We used the Biacore Surface Plasmon Resonance (SPR) technique to show that the peptide angiotensin II (AT2, that is normally truncated by the ACE2 receptor) and COVID-19 / SARS-CoV-2 spike protein bind to different sites on the enzyme. When pre-mixed, both AT2 and spike protein are still able to bind to ACE2 without blocking each other. Furthermore, if spike is bound to ACE2 first, and AT2 is then added while spike it still bound, spike does not hinder AT2 binding.
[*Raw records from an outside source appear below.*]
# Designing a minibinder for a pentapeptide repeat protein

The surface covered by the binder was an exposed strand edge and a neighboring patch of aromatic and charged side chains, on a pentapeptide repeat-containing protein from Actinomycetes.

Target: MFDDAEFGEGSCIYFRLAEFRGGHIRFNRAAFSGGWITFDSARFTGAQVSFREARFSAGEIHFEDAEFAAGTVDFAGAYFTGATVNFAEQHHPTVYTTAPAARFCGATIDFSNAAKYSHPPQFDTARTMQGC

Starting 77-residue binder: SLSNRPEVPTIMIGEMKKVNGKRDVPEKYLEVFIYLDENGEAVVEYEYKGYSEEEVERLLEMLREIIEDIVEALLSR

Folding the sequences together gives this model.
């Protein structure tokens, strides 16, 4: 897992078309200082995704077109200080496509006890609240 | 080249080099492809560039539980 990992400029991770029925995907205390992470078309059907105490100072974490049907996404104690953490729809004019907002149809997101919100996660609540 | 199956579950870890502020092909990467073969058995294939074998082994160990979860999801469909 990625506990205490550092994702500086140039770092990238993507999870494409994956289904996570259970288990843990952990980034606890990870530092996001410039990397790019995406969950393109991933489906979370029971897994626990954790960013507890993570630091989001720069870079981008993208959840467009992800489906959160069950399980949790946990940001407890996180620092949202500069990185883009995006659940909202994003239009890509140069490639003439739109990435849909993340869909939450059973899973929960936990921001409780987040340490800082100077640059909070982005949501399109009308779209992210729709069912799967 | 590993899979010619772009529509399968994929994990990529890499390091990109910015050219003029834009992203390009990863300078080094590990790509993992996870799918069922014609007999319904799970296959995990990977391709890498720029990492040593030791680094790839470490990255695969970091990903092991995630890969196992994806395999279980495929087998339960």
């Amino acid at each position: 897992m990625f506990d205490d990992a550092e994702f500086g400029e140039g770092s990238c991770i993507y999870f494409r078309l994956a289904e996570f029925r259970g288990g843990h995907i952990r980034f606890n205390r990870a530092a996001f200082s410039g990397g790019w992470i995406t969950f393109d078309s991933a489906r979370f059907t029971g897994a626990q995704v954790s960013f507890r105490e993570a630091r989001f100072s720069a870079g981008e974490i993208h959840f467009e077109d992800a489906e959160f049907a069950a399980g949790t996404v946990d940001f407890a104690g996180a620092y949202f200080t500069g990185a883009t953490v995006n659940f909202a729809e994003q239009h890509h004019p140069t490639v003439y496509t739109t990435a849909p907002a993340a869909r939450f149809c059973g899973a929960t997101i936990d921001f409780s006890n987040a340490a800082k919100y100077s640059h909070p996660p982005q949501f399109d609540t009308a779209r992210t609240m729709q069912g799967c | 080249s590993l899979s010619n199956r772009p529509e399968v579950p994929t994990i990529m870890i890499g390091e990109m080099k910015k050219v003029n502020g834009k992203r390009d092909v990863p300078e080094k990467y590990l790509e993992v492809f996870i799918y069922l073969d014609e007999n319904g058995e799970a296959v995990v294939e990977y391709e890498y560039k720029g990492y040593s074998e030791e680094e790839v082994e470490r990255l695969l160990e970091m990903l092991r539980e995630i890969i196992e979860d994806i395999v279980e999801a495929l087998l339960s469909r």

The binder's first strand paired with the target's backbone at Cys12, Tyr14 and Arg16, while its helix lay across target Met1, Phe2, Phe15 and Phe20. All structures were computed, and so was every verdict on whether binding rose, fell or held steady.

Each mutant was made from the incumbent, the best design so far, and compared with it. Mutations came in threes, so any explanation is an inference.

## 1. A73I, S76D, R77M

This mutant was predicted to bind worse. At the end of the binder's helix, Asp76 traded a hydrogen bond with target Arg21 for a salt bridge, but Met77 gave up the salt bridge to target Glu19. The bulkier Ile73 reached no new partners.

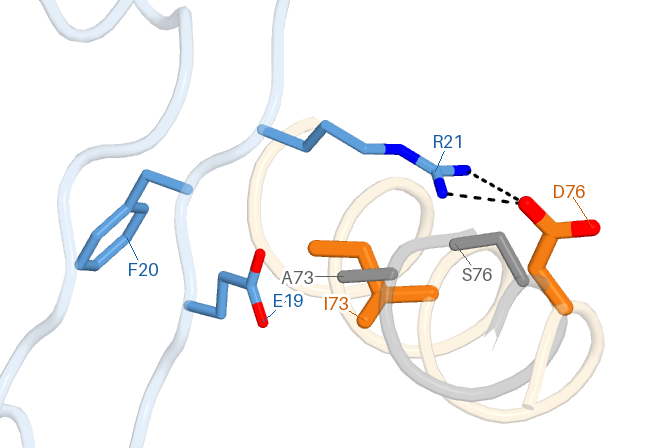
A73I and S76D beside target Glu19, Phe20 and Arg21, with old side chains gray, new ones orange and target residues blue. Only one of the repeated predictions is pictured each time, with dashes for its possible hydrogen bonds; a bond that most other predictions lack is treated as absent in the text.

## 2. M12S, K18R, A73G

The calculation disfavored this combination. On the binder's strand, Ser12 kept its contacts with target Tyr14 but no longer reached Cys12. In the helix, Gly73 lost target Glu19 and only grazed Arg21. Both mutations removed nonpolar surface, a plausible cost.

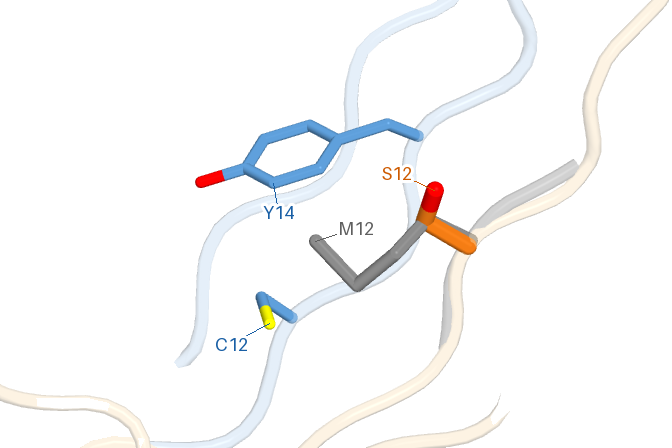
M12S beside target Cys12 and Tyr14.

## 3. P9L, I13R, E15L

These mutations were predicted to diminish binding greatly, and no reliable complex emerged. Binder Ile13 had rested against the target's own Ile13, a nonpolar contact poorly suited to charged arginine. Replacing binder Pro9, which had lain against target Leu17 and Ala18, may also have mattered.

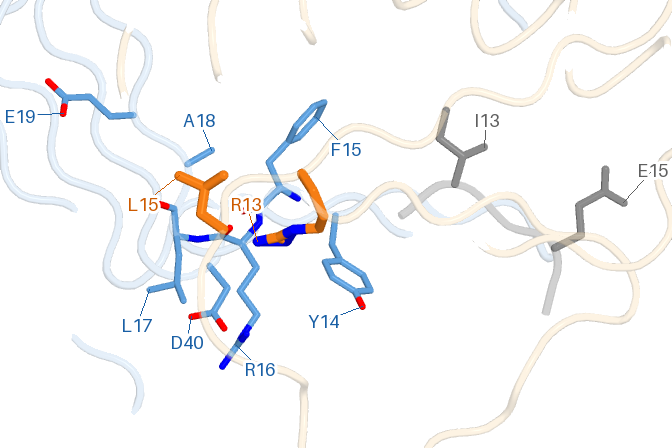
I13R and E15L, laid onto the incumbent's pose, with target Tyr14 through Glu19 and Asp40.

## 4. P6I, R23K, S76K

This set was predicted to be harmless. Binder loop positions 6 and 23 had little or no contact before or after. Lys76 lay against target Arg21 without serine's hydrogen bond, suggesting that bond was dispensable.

This indicates that AT2 and spike protein are likely to bind to non-competiting sites on ACE2. Consequently, small, drug-like molecules binding to the AT2 site on ACE2 are unlikely to be effective as antiviral agents to prevent ‘spike’ binding.
Figure 1. Both angiotensin II (AT2) (3 µM; yellow line) and spike protein (10 nM; blue line) individually bind to immobilised ACE2. However, pre-mixing and co-injecting spike protein and AT2 gives a response (solid green line) that is equivalent to the sum of both individual responses (dotted green line). This demonstrates that spike and AT2 bind independently.
Figure 2. Even when spike protein is bound to ACE2 first, and remains bound when AT2 is added subsequently, AT2 binding is not blocked by bound spike protein. This shows that the independent spike and AT2 binding sites do not overlap.